** Required work **
A faithful transcription of all the entries below is needed, without the pictures.

Stored data

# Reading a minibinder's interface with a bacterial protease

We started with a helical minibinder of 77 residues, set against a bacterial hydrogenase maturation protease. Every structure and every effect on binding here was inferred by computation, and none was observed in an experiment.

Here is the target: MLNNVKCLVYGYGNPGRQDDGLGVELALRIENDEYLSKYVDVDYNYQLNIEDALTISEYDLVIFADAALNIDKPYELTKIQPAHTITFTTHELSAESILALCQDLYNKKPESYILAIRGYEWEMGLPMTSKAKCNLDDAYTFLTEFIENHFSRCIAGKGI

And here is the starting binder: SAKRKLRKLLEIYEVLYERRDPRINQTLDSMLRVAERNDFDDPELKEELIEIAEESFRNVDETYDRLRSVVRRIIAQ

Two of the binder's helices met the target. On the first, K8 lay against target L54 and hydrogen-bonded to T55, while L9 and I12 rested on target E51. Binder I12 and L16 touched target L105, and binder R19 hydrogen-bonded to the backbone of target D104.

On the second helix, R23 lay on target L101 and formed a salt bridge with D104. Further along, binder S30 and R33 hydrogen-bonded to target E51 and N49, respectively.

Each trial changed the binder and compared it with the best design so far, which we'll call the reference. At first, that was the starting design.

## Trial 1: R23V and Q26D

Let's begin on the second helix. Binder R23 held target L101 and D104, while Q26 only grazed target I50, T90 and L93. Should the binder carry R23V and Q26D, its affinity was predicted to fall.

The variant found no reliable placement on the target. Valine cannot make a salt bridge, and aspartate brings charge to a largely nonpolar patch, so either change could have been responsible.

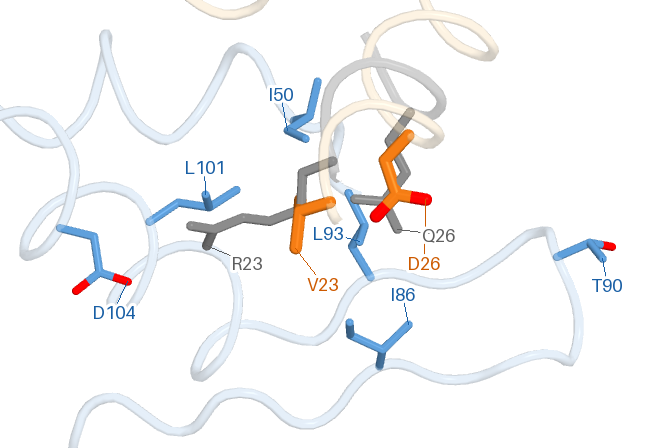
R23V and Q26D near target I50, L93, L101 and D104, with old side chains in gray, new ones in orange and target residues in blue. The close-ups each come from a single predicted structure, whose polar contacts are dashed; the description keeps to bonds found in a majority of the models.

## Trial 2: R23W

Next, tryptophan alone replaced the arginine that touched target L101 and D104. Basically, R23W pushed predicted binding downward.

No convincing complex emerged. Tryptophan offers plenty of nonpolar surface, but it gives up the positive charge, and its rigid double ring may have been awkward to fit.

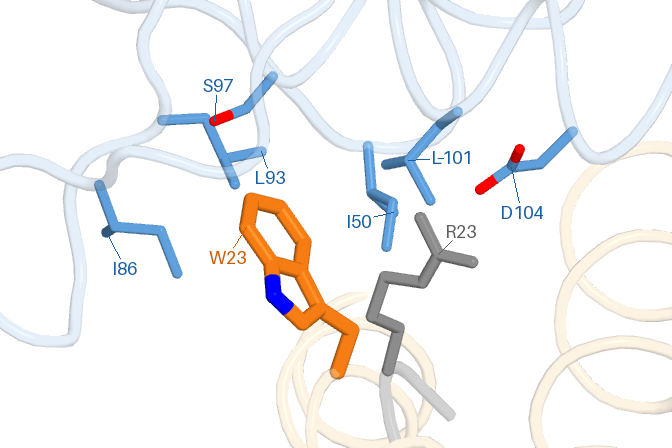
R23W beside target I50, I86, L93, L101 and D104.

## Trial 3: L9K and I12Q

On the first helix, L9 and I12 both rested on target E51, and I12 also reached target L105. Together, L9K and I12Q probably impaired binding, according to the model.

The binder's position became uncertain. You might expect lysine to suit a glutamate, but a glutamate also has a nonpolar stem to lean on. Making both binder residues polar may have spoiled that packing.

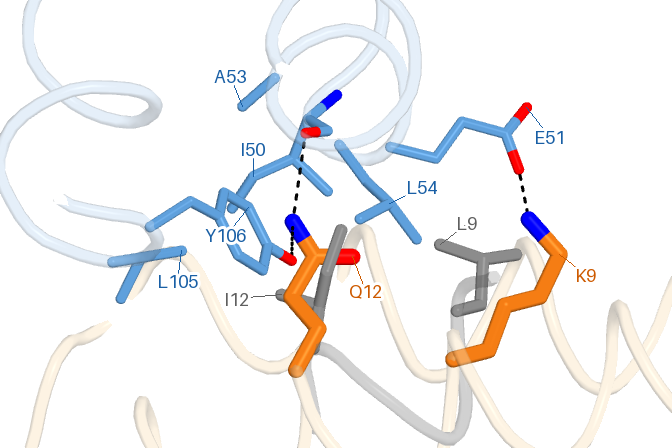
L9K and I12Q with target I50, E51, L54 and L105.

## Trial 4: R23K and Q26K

** Answer for this exercise **
# Reading a minibinder's interface with a bacterial protease

We started with a helical minibinder of 77 residues, set against a bacterial hydrogenase maturation protease. Every structure and every effect on binding here was inferred by computation, and none was observed in an experiment.

Here is the target: MLNNVKCLVYGYGNPGRQDDGLGVELALRIENDEYLSKYVDVDYNYQLNIEDALTISEYDLVIFADAALNIDKPYELTKIQPAHTITFTTHELSAESILALCQDLYNKKPESYILAIRGYEWEMGLPMTSKAKCNLDDAYTFLTEFIENHFSRCIAGKGI

And here is the starting binder: SAKRKLRKLLEIYEVLYERRDPRINQTLDSMLRVAERNDFDDPELKEELIEIAEESFRNVDETYDRLRSVVRRIIAQ

Two of the binder's helices met the target. On the first, K8 lay against target L54 and hydrogen-bonded to T55, while L9 and I12 rested on target E51. Binder I12 and L16 touched target L105, and binder R19 hydrogen-bonded to the backbone of target D104.

On the second helix, R23 lay on target L101 and formed a salt bridge with D104. Further along, binder S30 and R33 hydrogen-bonded to target E51 and N49, respectively.

Each trial changed the binder and compared it with the best design so far, which we'll call the reference. At first, that was the starting design.

## Trial 1: R23V and Q26D

Let's begin on the second helix. Binder R23 held target L101 and D104, while Q26 only grazed target I50, T90 and L93. Should the binder carry R23V and Q26D, its affinity was predicted to fall.

The variant found no reliable placement on the target. Valine cannot make a salt bridge, and aspartate brings charge to a largely nonpolar patch, so either change could have been responsible.

R23V and Q26D near target I50, L93, L101 and D104, with old side chains in gray, new ones in orange and target residues in blue. The close-ups each come from a single predicted structure, whose polar contacts are dashed; the description keeps to bonds found in a majority of the models.

## Trial 2: R23W

Next, tryptophan alone replaced the arginine that touched target L101 and D104. Basically, R23W pushed predicted binding downward.

No convincing complex emerged. Tryptophan offers plenty of nonpolar surface, but it gives up the positive charge, and its rigid double ring may have been awkward to fit.

R23W beside target I50, I86, L93, L101 and D104.

## Trial 3: L9K and I12Q

On the first helix, L9 and I12 both rested on target E51, and I12 also reached target L105. Together, L9K and I12Q probably impaired binding, according to the model.

The binder's position became uncertain. You might expect lysine to suit a glutamate, but a glutamate also has a nonpolar stem to lean on. Making both binder residues polar may have spoiled that packing.

L9K and I12Q with target I50, E51, L54 and L105.

## Trial 4: R23K and Q26K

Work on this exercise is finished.